Organizations VP on Board of Fair Housing of Marin. (FHOM) Various ADR Panels and membership organizations. See website fr details www.privatecourts.com
Expert: Melanie Nathan Date: 7/4/2008 Subject: child support
Question I am currently going through a divorce. I had a child from a previous relationship when my husband and I got married. Because my daughter's real father was never in the picture (there is no father listed on her birth certificate) my husband assumed the role of her father but never legally adopted her. We were together 10 years. My question is can I find him to be financially responsible for her along with the three children we had together (child support?) He claimed her on his taxes every year and used her as a dependent whenever he needed to. I live in the state of New York. i just don't understand how they can just drop her and he has no responsibilty towards her.
Answer Your Husband has no legal duty to support this child as he is not listed on birth certificate, he is not a biological parent and he did not adopt her. So that is correct. However the fact that he was your husband could mean that there is a "presumption of paternity," due to your marriage. The question then would be the date of marriage and her birth date and if the times coincided. He may then order a paternity test and the presumption could fall away. So that claim would unlikely succeed.

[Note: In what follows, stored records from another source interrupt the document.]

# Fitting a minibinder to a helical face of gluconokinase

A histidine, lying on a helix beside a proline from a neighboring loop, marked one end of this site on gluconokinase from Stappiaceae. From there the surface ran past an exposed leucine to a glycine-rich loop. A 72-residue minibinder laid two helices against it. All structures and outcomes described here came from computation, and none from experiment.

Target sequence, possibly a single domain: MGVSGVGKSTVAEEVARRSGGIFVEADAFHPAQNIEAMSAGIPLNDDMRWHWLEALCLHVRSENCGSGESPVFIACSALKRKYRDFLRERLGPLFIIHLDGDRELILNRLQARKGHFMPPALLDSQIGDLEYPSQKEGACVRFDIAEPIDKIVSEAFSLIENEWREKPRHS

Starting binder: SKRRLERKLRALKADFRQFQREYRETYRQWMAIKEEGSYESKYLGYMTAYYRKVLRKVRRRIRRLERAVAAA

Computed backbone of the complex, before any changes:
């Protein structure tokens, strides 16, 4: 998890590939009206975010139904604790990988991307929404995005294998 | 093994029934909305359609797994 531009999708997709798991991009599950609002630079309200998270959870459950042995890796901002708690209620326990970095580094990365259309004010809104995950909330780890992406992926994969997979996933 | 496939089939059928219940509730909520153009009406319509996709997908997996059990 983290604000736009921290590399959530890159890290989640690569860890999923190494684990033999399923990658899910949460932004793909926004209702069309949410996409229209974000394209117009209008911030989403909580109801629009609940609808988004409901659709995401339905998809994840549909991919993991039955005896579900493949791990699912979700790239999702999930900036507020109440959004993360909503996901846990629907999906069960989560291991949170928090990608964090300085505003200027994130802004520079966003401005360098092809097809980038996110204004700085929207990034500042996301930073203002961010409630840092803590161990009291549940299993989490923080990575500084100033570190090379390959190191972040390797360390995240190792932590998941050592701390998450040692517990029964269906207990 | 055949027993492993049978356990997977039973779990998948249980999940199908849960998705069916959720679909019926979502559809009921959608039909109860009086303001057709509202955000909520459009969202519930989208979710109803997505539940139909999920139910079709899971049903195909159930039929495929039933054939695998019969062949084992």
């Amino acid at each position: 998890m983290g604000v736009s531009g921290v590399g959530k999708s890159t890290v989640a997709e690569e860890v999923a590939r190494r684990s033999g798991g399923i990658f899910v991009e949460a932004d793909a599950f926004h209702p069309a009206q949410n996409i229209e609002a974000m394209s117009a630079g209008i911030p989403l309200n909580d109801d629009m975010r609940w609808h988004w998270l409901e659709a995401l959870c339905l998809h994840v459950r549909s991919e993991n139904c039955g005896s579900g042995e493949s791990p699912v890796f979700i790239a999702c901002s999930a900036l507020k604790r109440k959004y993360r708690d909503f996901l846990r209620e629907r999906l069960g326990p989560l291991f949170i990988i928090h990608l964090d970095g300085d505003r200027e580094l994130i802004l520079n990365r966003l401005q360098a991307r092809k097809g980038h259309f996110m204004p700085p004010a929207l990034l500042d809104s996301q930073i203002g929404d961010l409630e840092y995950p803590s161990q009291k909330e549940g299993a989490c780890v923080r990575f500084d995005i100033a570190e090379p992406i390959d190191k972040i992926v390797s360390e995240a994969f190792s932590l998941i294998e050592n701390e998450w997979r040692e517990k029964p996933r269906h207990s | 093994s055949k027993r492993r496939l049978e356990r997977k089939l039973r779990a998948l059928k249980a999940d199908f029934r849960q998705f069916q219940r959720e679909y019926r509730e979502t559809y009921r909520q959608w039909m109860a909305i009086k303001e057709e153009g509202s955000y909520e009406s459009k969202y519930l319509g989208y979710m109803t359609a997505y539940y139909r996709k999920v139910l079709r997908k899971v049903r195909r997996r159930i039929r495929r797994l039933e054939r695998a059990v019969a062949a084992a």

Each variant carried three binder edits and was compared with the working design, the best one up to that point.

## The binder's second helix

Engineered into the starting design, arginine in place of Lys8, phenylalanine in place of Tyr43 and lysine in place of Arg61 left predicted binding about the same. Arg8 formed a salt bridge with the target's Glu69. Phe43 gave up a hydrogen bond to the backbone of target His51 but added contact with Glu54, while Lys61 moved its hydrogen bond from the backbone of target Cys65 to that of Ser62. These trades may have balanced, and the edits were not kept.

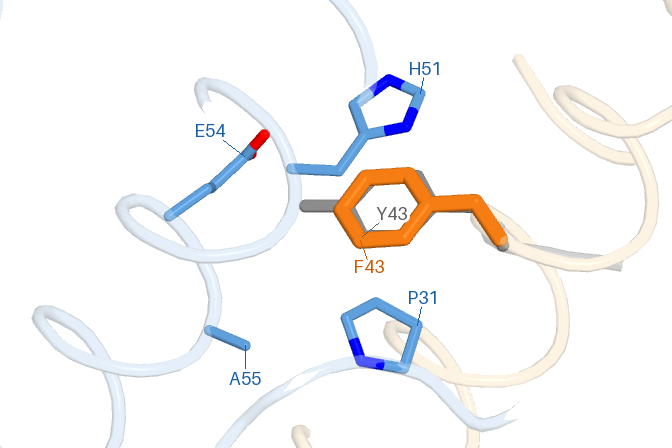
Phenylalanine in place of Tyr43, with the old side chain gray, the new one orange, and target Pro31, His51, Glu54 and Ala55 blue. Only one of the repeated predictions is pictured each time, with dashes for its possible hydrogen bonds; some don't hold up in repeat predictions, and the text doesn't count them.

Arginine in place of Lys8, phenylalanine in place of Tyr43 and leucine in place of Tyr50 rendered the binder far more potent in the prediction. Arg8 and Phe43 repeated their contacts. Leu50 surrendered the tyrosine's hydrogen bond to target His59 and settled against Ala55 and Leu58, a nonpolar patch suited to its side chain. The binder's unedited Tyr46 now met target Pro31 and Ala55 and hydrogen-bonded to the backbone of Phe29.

Then, the fact that he claimed her on his taxes:
1. Did you file jointly? - if you did then it may be a valid filing against your own income or joint income;
2. If you bring this up and if it were illegal to claim her, you could be complicit if you filed jointly.
3. If he claimed your daughter on a separate tax return - only his name- then you may be able to use that fact on negotiations with him to try and get him to help with her support.
HOWEVER, that all said, there is absolutely no reason why he should be responsible for someone else's legal obligation, just because he treated your daughter as if his own when you were married. As long as someone else has the obligation that is whom you should be going after for child support for first daughter. That is how the law views it. It would be unfair to expect someone who never took on the legal obligation to continue to provide the child support simply because they kindly took on someone else's duty while married to you.
Sorry, but no way around the law. Child support is always the obligation and duty of the adoptive or biological parent of the child - that is the person who signed up for the obligation.